A Low-Power Hierarchical CNN Hardware Accelerator for Bearing Fault Diagnosis
Yu-Pei Liang, Y. Hsu, Ching-Che Chung
Abstract
This article presents a 2-D hierarchical convolutional neural network (HCNN) hardware accelerator that is implemented in a 40-nm CMOS technology for Case Western Reserve University (CWRU) bearing fault diagnosis. The hierarchical structure of the convolutional neural network (CNN) contributes to a reduction in both power consumption and computation time. The entire neural network parameters are 29k, and the total CNN computation is completed within 330 000 cycles, showcasing its real-time capability. The proposed design substantially diminishes the number of cycles necessitated for hardware calculations.

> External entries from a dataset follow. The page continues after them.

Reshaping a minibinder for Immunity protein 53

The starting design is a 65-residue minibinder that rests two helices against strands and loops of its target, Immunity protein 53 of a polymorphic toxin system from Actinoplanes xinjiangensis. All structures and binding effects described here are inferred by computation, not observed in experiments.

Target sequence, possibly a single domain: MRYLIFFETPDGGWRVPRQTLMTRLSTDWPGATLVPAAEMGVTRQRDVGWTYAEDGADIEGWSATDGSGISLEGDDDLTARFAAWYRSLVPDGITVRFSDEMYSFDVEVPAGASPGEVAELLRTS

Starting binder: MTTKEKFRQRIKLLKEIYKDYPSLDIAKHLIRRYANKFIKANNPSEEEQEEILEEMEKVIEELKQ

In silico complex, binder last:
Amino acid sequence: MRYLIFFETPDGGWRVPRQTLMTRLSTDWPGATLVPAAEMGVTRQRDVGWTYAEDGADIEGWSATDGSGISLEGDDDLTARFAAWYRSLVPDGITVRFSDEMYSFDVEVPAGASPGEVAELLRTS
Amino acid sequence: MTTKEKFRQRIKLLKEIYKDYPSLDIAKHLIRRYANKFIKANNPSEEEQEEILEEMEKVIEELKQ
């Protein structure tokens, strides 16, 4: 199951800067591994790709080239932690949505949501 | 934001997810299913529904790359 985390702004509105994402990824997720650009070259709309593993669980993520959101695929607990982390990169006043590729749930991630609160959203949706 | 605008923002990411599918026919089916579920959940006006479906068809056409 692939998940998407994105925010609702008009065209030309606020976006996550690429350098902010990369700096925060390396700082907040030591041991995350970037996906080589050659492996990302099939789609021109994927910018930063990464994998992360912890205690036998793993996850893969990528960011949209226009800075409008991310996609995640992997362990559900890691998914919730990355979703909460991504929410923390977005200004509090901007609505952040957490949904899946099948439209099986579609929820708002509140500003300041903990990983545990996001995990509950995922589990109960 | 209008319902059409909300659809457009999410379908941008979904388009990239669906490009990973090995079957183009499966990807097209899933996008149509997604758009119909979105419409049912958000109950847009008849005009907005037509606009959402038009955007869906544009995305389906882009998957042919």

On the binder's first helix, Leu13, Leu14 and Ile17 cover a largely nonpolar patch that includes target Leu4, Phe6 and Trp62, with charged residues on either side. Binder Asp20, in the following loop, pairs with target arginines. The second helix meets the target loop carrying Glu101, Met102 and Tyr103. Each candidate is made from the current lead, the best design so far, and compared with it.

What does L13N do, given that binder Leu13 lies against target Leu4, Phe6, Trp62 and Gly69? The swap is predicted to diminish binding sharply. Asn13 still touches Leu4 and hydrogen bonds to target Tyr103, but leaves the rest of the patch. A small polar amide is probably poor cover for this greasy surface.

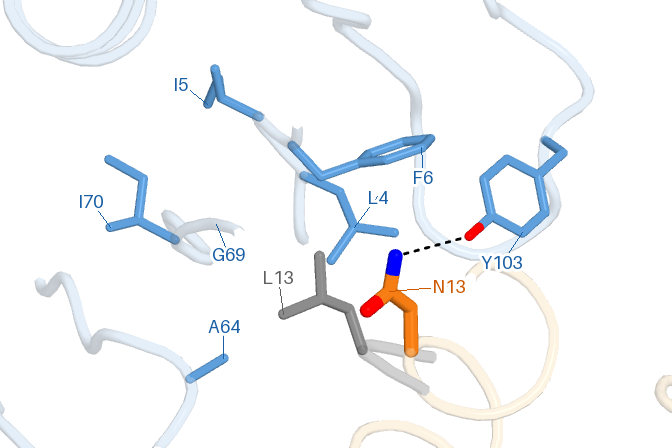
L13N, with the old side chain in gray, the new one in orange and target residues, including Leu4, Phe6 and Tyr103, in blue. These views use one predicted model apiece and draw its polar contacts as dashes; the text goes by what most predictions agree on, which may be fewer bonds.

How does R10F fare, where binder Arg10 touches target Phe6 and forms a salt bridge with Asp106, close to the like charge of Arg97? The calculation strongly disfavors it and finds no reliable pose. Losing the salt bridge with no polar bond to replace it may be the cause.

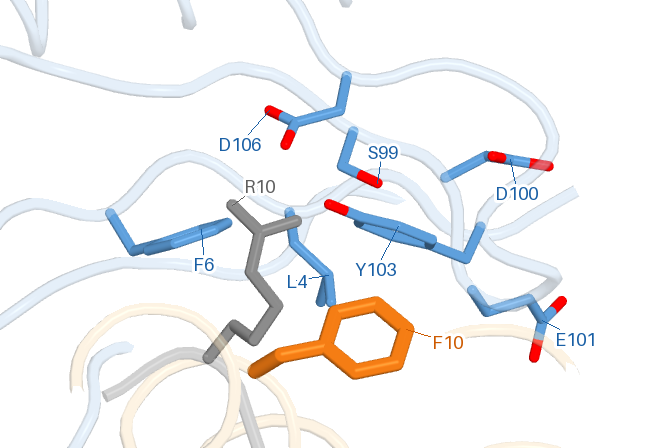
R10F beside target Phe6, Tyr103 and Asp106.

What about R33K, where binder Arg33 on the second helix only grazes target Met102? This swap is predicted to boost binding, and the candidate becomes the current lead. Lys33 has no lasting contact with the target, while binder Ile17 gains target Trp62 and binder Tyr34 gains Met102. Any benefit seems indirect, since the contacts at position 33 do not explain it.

Furthermore, this work incorporates Gaussian white noise into the vibration signal dataset for signal-to-noise ratio (SNR) analysis. A noisy training dataset is added to the original dataset for neural network training to improve the accuracy. In summary, the postlayout simulation of the proposed design facilitates real-time fault diagnosis at a clock frequency of 100 MHz, achieving an accuracy of 95.31%, and a power consumption of 65.608 mW. Also, when the proposed HCNN circuit was implemented on a field-programmable gate array (FPGA) evaluation board, it consumed 0.533 W at 55 MHz.